Cryptandra dielsii
- Conservation status: Priority Three — Poorly Known Taxa (DEC)

Scientific classification
- Kingdom: Plantae
- Clade: Tracheophytes
- Clade: Angiosperms
- Clade: Eudicots
- Clade: Rosids
- Order: Rosales
- Family: Rhamnaceae
- Genus: Cryptandra
- Species: C. dielsii
- Binomial name: Cryptandra dielsii Rye

= Cryptandra dielsii =

- Genus: Cryptandra
- Species: dielsii
- Authority: Rye
- Conservation status: P3

Species of flowering plant

Cryptandra dielsii is a flowering plant in the family Rhamnaceae and is endemic to the south-west of Western Australia. It is a spreading shrub with linear to narrowly oblong leaves and dense clusters of white, hairy, tube-shaped flowers.

==Description==
Cryptandra dielsii is a spreading, intricately branched shrub that typically grows to a height of 30–70 cm high, its young stems densely hairy. The leaves are linear to narrowly oblong, 2–5 mm long and 0.6-0.8 mm wide, on a petiole bout 0.2 mm long with stipules 1.7–2.3 mm long at the base. The edges of the leaves are turned down or rolled under, concealing the lower surface and there is a fine point 0.1–0.3 mm long on the tip. The flowers are white, borne in dense clusters of 6 to 9, 4–8 mm in diameter, surrounded by large involucral bracts, the individual flowers not distinct. The floral tube is 1.5–2.0 mm long and densely hairy, the sepals 0.7–1.3 mm long and densely hairy. Flowering occurs from July to September.

==Taxonomy and naming==
Cryptandra dielsii was first formally described in 2007 by Barbara Lynette Rye in the journal Nuytsia from an unpublished description by Charles Gardner, of specimens he collected near Tammin in 1936. The specific epithet (dielsii ) honours Ludwig Diels.
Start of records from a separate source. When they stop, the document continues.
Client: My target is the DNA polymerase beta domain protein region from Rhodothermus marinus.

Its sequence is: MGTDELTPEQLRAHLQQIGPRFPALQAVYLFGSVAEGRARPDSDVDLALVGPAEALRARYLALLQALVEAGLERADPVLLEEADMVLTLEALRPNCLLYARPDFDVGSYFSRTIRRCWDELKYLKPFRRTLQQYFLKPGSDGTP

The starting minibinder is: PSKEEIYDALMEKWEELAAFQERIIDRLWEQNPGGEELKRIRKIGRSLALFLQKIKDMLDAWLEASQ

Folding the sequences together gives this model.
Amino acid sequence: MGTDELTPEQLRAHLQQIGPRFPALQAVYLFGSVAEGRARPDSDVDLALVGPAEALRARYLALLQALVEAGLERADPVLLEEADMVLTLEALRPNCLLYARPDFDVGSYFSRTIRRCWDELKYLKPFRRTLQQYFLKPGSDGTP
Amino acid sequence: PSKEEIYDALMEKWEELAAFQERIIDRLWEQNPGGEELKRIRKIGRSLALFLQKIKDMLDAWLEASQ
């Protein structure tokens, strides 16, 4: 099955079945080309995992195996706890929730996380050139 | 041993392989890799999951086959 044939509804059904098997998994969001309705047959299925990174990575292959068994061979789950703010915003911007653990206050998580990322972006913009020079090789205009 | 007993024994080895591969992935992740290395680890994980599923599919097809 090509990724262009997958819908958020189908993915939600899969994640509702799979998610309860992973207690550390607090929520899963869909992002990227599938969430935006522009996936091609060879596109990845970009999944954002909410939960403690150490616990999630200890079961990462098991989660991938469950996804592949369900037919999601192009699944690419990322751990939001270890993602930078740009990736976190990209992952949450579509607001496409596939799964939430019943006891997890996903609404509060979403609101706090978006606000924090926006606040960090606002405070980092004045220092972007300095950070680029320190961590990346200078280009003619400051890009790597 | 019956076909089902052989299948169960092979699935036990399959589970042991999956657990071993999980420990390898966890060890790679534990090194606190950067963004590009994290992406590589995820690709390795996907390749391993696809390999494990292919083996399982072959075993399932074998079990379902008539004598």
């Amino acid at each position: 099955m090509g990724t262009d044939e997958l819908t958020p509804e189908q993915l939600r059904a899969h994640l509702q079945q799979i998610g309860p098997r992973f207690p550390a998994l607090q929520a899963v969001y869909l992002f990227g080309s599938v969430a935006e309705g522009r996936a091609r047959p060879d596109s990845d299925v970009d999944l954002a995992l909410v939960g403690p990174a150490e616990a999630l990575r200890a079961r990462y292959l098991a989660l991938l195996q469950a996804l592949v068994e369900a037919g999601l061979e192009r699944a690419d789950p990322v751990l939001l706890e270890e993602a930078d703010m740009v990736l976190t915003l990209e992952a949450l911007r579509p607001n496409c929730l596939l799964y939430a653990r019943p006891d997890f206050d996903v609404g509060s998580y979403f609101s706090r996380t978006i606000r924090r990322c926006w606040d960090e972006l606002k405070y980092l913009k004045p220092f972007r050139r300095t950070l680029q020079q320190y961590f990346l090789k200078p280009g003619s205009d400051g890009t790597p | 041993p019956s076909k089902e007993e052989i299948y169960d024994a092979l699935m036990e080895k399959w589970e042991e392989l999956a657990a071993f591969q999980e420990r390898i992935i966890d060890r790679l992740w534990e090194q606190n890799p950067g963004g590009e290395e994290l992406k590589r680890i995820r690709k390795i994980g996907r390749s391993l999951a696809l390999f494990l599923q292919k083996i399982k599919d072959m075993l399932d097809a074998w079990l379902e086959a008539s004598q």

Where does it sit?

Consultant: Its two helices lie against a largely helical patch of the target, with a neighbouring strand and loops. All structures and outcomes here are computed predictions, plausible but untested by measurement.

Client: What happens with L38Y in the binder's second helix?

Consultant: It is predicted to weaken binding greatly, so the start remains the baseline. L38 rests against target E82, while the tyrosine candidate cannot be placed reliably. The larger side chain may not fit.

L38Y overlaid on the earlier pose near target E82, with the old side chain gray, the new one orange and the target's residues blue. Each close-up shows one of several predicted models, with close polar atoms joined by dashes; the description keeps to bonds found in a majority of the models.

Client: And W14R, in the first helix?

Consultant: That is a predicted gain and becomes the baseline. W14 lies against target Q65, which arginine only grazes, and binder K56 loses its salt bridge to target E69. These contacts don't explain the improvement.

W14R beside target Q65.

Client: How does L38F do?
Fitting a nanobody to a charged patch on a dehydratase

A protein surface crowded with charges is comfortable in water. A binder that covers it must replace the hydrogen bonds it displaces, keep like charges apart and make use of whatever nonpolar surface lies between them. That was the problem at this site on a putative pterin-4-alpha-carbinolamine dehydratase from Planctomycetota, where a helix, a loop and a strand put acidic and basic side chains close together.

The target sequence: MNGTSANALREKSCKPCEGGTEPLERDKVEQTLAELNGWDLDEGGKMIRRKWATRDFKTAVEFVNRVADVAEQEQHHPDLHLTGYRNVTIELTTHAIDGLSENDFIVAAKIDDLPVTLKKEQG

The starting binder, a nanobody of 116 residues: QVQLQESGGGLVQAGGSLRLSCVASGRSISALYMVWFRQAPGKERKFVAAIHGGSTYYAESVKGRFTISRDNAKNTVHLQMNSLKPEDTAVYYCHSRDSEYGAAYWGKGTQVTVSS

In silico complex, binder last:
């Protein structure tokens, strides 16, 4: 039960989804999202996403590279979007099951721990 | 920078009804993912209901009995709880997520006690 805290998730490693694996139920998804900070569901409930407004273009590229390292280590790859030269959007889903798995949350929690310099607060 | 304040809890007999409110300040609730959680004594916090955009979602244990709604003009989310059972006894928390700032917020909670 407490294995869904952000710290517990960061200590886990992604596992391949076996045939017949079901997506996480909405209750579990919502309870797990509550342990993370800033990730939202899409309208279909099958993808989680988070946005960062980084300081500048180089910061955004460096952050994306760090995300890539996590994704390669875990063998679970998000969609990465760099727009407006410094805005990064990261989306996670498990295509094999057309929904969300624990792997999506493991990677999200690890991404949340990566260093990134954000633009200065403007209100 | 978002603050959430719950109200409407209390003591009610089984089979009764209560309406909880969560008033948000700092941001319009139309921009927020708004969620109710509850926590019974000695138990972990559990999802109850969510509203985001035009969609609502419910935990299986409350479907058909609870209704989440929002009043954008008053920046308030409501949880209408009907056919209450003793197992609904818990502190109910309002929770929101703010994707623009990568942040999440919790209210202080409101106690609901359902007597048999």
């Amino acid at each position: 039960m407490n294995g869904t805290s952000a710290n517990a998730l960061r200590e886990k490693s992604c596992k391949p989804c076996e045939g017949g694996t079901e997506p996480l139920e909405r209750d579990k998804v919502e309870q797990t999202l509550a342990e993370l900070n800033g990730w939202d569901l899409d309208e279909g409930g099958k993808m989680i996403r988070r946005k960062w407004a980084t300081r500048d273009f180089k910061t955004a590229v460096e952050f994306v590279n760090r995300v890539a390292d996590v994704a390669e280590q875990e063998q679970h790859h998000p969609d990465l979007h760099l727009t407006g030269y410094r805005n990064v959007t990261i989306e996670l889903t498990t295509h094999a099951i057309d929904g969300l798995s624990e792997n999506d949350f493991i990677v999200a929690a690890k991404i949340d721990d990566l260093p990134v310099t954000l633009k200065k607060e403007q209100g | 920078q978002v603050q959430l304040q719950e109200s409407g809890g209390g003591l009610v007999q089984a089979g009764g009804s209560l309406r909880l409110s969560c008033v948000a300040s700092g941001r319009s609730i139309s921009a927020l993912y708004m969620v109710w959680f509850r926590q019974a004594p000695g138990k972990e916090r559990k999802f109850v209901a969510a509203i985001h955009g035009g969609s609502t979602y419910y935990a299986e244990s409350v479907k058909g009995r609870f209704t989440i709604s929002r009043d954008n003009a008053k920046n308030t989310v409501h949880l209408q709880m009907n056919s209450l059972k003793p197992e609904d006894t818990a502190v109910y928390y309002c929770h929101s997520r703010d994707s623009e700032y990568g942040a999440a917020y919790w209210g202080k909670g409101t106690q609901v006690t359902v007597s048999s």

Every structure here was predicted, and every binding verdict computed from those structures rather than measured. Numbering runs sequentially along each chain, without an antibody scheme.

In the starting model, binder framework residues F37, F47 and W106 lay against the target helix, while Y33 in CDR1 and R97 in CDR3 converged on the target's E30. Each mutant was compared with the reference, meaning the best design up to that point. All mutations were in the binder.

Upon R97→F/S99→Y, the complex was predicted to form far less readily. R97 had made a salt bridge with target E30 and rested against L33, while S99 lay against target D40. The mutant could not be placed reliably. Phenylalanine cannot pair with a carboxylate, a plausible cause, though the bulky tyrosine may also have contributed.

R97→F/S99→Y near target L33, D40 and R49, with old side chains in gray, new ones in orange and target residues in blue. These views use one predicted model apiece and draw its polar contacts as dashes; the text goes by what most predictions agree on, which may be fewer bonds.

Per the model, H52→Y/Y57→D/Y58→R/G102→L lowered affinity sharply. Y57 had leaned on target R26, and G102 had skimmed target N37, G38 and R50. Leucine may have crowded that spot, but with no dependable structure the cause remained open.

==Distribution and habitat==
This cryptandra mainly grows with shrubby she-oak (Allocasuarina campestris) between Manmanning, Varley and Lake King in the Avon Wheatbelt and Mallee bioregions of south-western Western Australia.

==Conservation status==
Cryptandra dielsii is listed as "Priority Three" by the Government of Western Australia Department of Biodiversity, Conservation and Attractions, meaning that it is poorly known and known from only a few locations but is not under imminent threat.